Let $I(X,Y;Z)$ be the mutual information between the tuple $X,Y$ and the variable $Z$:

$$I(X,Y;Z) = H(X,Y) - H(X,Y|Z)$$

From the data processing inequality it follows trivially that:

$$I(X;Z) \le I(X,Y;Z),\quad I(X;Y) \le I(X,Y;Z)$$

Is there a more specific connection between $I(X,Y;Z)$ and $I(X;Z)$ and $I(Y;Z)$? For example, if $I(X;Z)=0$, I can see intuitively that $I(X,Y;Z) = I(Y;Z)$, and this is not a consequence of the data processing inequalities; so there must be another connection.


I just want to add one thing to becko's nice answer.

For example, if $I(X;Z)=0$,I can see intuitively that $I(X,Y;Z)=I(Y;Z)$ and this is not a consequence of the data processing inequalities; so there must be another connection.

This intuitive statement is false! The classic example is if Z = X xor Y, and X and Y are independent random binary variables. Each of the mutual information is zero, $I(X;Z)=I(Y;Z)=0$, but $(X,Y;Z)=1$. This is the classic case of "synergistic" variables. I.e., X and Y together have information that neither has individually. A different (and more useful, I think) breakdown of these types of relationships is given by Beer & Williams in their classic paper introducing "Partial Information Decomposition". Though, please note, that the measure of redundancy that they propose their is not unique, some followup papers from Griffith & Koch, and others, consider this.

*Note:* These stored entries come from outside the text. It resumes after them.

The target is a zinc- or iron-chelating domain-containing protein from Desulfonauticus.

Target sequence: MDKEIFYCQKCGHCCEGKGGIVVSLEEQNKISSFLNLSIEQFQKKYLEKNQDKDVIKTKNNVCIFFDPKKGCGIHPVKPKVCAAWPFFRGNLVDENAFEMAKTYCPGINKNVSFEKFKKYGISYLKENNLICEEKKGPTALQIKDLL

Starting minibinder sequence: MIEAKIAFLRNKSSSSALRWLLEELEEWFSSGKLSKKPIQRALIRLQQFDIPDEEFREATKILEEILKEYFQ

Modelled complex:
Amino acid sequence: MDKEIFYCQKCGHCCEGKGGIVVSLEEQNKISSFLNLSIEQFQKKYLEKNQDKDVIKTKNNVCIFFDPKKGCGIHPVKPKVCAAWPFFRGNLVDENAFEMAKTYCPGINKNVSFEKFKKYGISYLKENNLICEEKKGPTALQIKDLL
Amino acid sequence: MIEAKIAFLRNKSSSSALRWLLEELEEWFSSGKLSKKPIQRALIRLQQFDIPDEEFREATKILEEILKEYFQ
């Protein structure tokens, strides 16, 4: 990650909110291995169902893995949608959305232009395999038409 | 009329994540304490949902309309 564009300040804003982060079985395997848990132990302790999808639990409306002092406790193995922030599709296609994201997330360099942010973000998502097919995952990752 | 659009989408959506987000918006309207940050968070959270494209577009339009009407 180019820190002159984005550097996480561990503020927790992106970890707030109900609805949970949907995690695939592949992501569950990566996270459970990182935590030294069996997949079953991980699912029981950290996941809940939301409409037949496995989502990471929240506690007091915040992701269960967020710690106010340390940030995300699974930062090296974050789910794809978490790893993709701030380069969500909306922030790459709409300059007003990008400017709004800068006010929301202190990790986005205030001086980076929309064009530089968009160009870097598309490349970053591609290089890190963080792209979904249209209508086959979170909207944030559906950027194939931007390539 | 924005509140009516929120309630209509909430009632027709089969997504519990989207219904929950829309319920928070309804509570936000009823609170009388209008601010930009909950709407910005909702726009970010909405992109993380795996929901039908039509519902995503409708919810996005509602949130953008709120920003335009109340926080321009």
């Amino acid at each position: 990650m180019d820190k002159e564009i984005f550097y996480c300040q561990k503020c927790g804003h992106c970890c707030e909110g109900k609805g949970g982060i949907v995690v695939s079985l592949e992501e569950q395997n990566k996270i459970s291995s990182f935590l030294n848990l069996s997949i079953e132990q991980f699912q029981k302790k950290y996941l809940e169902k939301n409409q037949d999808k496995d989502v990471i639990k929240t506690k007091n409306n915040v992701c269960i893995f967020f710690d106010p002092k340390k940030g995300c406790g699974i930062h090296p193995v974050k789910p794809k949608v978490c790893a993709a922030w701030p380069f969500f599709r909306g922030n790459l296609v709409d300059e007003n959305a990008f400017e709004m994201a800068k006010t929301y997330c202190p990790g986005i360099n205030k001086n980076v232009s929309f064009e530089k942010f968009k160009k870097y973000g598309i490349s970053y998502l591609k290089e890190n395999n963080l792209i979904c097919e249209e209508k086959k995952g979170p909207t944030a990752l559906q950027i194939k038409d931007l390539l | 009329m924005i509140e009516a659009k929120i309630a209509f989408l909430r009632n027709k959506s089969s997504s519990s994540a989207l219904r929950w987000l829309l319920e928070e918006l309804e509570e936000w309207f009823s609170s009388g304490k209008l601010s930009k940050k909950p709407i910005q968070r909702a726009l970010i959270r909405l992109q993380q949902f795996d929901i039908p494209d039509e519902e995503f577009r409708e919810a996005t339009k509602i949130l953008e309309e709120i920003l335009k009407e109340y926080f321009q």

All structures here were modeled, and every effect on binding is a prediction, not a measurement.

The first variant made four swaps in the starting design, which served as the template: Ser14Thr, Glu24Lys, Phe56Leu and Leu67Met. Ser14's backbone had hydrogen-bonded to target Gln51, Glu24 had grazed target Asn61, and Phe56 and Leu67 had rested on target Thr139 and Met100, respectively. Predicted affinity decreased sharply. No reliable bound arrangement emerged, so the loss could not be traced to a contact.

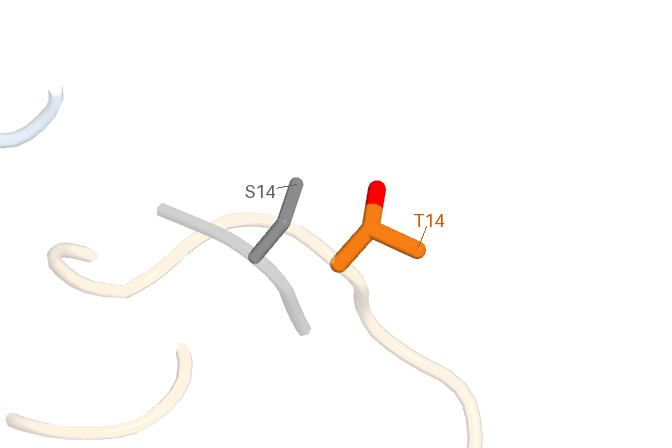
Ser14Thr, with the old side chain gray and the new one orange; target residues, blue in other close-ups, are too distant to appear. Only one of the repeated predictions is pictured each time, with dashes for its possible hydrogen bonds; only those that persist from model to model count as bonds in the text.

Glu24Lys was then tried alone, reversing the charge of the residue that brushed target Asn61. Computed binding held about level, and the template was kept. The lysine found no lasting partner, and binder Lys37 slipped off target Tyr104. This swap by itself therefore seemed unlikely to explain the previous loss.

  • $\begingroup$ Thanks. It also follows from the equations in my answer that my original example is wrong :) $\endgroup$ – becko Feb 25 '16 at 14:17
  • $\begingroup$ Right! I didn't catch that. The condition for additivity, $I(X,Y;Z) = I(X;Z) + I(Y;Z)$, requires that something called the interaction information: en.wikipedia.org/wiki/Interaction_information is zero. $\endgroup$ – Greg Ver Steeg Feb 26 '16 at 15:22

$X$ and $Y$ independent

The simplest case is when $X$ and $Y$ are independent. In this case $H(X,Y) = H(X) + H(Y)$ and $H(X,Y|Z) = H(X|Z) + H(Y|Z)$ (note that I am assuming that $X,Y$ are independent even when $Z$ is given). Then it follows from the identities:

$$I(X,Y;Z) = H(X,Y) - H(X,Y|Z)$$ $$I(X;Z) = H(X) - H(X|Z)$$ $$I(Y;Z) = H(Y) - H(Y|Z)$$


$$I(X,Y;Z) = I(X;Z) + I(Y;Z)$$

$X$ and $Y$ not independent

In general, $X$ and $Y$ may not be independent, and we have:

$$H(X,Y)=H(X)+H(Y)-I(X;Y)$$ $$H(X,Y|Z)=H(X|Z)+H(Y|Z)-I(X;Y|Z)$$

so it follows that:

$$I(X,Y;Z) = I(X;Z) + I(Y;Z) + I(X;Y;Z)$$

where $I(X;Y;Z) = I(X;Y|Z) - I(X;Y)$ is the interaction information, and measures the information shared by all 3 variables. It can be positive, zero, or negative, so not much else can be said. Intuitively, $I(X;Z) + I(Y;Z)$ only measures the information that $X$ and $Y$ each give by itself, but misses the additional information gained by considering $X$ and $Y$ together (if $I(X;Y;Z)$ is positive), or over counts the common information that both $X$ and $Y$ give about $Z$ (if $I(X;Y;Z)$ is negative); in reality, $I(X;Y;Z)$ measures the balance between these two effects.

Another way to write this result is using the chain rule for conditional entropy:

$$I(X,Y;Z) = I(X;Z) + I(Y;Z|X)$$

However in this last form the explicit connection between $I(X,Y;Z)$ and $I(X;Z),I(Y;Z)$ is lost.